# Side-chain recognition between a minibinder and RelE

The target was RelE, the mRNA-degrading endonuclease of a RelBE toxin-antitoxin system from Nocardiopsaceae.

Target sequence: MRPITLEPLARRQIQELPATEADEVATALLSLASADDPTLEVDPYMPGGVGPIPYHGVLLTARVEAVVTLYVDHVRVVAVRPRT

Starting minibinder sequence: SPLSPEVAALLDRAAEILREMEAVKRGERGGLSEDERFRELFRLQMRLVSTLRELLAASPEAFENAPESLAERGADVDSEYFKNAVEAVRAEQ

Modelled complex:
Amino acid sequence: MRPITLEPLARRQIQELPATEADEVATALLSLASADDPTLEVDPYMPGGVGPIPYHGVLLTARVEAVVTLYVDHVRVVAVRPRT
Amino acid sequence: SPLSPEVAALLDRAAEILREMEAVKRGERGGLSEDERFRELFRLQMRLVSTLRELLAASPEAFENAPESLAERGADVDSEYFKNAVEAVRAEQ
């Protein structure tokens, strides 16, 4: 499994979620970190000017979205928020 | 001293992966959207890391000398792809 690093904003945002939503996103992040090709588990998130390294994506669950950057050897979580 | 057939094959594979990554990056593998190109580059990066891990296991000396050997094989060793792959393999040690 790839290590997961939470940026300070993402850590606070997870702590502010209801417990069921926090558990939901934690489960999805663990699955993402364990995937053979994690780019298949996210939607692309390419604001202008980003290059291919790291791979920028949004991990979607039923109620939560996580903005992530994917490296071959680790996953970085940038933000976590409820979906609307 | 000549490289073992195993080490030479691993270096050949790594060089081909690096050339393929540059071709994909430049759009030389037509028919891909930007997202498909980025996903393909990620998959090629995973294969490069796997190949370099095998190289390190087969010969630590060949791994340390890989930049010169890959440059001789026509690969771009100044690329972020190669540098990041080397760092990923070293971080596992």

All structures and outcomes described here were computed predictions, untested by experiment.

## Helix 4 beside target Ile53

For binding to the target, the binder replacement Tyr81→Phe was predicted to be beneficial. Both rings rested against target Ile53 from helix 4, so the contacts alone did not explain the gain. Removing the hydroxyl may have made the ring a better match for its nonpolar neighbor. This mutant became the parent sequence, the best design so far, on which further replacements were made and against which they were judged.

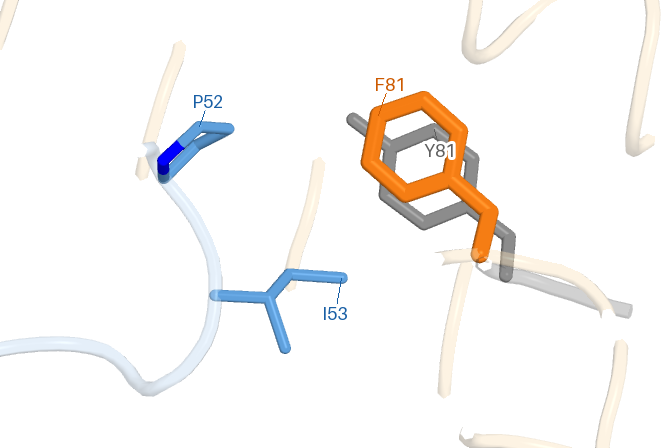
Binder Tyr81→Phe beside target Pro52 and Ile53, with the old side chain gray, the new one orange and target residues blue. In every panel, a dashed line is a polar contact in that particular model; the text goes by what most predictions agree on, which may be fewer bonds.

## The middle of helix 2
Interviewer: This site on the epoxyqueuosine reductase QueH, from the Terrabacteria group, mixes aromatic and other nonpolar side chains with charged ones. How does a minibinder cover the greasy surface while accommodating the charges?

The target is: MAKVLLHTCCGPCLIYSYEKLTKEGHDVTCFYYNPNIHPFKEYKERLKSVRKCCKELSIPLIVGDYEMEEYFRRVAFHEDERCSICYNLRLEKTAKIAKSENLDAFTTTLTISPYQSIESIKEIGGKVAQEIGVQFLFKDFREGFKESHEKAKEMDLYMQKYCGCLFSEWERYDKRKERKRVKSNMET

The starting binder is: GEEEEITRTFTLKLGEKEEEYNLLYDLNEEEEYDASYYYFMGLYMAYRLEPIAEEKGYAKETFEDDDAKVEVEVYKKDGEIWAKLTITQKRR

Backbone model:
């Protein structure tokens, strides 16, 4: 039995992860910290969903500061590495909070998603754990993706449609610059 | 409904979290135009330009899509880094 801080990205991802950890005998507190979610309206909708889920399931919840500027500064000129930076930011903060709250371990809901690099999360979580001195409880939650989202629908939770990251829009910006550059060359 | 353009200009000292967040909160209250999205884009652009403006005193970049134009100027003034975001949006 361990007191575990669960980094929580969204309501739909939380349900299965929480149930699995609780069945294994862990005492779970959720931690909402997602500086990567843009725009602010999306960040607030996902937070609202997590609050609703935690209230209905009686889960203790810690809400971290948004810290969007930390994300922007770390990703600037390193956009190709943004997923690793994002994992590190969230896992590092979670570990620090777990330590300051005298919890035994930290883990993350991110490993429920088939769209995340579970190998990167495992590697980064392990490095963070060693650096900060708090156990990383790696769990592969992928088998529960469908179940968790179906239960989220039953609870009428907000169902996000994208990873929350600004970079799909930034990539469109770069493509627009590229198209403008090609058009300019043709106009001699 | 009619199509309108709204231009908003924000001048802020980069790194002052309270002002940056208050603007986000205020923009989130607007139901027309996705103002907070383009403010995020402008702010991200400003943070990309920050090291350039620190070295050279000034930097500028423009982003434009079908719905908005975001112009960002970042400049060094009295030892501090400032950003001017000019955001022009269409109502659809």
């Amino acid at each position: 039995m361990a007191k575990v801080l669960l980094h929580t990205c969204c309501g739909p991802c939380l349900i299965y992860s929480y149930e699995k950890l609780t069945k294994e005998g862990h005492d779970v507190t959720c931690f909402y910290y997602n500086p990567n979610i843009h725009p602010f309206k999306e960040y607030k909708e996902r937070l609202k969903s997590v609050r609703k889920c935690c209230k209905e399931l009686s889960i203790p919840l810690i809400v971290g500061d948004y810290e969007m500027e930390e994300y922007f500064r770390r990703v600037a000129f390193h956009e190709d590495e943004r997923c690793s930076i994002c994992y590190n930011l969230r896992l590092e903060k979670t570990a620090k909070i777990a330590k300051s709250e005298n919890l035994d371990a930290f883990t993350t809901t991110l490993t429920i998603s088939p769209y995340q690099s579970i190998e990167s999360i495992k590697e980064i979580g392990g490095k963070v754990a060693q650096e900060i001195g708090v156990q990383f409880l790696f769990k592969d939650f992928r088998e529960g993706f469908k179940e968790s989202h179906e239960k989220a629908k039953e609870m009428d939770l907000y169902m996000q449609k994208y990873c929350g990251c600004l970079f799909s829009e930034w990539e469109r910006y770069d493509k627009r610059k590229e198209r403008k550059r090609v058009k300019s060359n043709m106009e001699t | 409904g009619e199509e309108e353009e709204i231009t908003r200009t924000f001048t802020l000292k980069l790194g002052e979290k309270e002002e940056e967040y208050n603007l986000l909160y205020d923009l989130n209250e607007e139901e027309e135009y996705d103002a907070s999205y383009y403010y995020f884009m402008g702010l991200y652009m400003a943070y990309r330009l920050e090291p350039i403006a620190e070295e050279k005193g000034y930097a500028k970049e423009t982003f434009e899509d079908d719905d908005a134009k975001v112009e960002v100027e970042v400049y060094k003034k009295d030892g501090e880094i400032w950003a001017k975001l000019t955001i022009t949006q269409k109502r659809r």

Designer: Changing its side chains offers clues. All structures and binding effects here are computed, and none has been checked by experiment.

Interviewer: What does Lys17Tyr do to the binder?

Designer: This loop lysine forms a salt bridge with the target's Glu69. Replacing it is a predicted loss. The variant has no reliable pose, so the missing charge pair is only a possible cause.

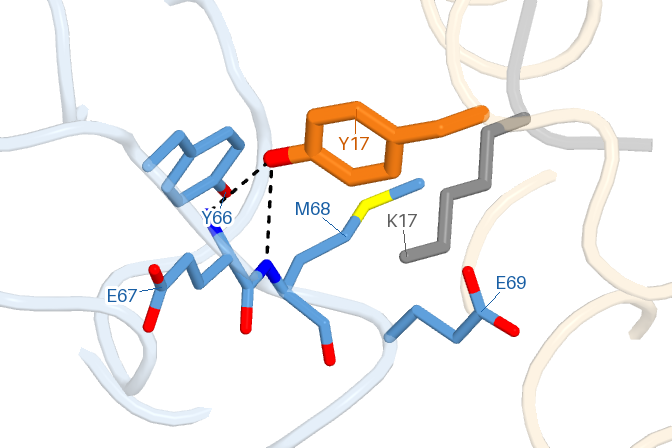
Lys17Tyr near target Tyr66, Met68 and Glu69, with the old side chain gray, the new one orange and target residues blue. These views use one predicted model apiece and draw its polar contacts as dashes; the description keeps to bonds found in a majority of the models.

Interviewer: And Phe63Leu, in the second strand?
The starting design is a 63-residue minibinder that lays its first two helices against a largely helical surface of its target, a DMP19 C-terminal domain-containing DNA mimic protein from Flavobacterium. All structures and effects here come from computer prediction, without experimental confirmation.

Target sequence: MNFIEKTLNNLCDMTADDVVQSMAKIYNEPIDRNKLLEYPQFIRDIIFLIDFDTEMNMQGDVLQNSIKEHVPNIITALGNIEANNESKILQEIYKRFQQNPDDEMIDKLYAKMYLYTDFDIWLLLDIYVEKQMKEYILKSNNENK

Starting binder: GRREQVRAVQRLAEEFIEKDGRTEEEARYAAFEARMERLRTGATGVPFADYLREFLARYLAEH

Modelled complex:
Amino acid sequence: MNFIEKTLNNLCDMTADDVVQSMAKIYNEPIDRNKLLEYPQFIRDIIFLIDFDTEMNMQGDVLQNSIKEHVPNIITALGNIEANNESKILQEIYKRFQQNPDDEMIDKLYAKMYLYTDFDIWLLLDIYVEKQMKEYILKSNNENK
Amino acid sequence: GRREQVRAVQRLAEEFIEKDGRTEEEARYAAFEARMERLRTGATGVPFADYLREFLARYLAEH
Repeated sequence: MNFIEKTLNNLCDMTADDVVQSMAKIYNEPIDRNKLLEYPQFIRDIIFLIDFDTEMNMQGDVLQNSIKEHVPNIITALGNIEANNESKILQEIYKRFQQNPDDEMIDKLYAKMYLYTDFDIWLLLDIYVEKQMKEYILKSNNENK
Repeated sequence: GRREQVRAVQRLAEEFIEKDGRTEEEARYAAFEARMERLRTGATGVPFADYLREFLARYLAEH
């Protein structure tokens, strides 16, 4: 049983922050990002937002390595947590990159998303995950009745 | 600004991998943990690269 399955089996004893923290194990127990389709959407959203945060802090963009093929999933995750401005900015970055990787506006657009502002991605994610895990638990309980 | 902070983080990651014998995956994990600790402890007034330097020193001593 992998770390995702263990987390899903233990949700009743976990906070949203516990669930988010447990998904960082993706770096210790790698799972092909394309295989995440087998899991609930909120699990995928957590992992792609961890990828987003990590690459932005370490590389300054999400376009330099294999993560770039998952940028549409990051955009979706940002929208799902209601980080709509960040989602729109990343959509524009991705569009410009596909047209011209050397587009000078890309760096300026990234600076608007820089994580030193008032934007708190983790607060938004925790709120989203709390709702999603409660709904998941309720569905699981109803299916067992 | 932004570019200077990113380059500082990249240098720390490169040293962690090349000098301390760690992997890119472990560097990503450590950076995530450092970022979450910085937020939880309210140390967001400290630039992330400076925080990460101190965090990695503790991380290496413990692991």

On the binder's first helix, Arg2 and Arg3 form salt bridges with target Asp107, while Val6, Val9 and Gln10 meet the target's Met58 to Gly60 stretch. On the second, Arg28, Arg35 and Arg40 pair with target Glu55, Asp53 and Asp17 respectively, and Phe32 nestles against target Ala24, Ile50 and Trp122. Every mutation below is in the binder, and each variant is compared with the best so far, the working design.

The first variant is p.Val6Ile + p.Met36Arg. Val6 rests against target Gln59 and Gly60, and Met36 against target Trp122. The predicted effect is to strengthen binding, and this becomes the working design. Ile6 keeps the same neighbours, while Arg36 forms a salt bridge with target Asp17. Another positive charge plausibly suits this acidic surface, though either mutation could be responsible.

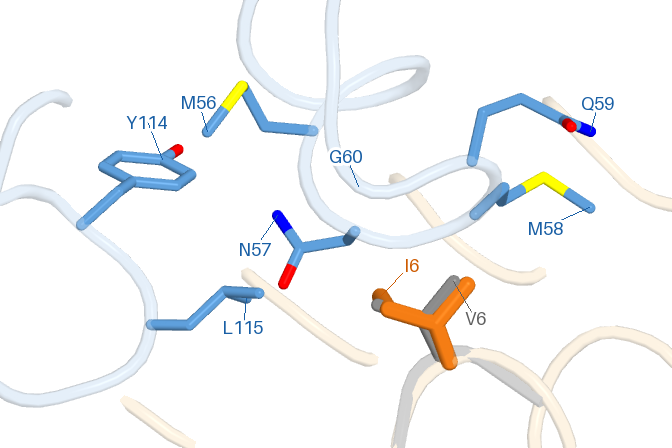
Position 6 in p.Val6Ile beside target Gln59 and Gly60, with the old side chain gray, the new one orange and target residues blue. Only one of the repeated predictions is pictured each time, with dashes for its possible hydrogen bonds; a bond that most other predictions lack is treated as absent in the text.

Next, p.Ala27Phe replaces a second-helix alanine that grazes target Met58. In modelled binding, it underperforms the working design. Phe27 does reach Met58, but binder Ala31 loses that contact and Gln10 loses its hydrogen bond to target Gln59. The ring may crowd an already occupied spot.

──────────

REQUIRED WORK: From the first line of the listing above to the line that contains "The target was", inclusive, restate every line word for word. Nothing else belongs in the answer.

EXERCISE RESPONSE:
# Side-chain recognition between a minibinder and RelE

The target was RelE, the mRNA-degrading endonuclease of a RelBE toxin-antitoxin system from Nocardiopsaceae.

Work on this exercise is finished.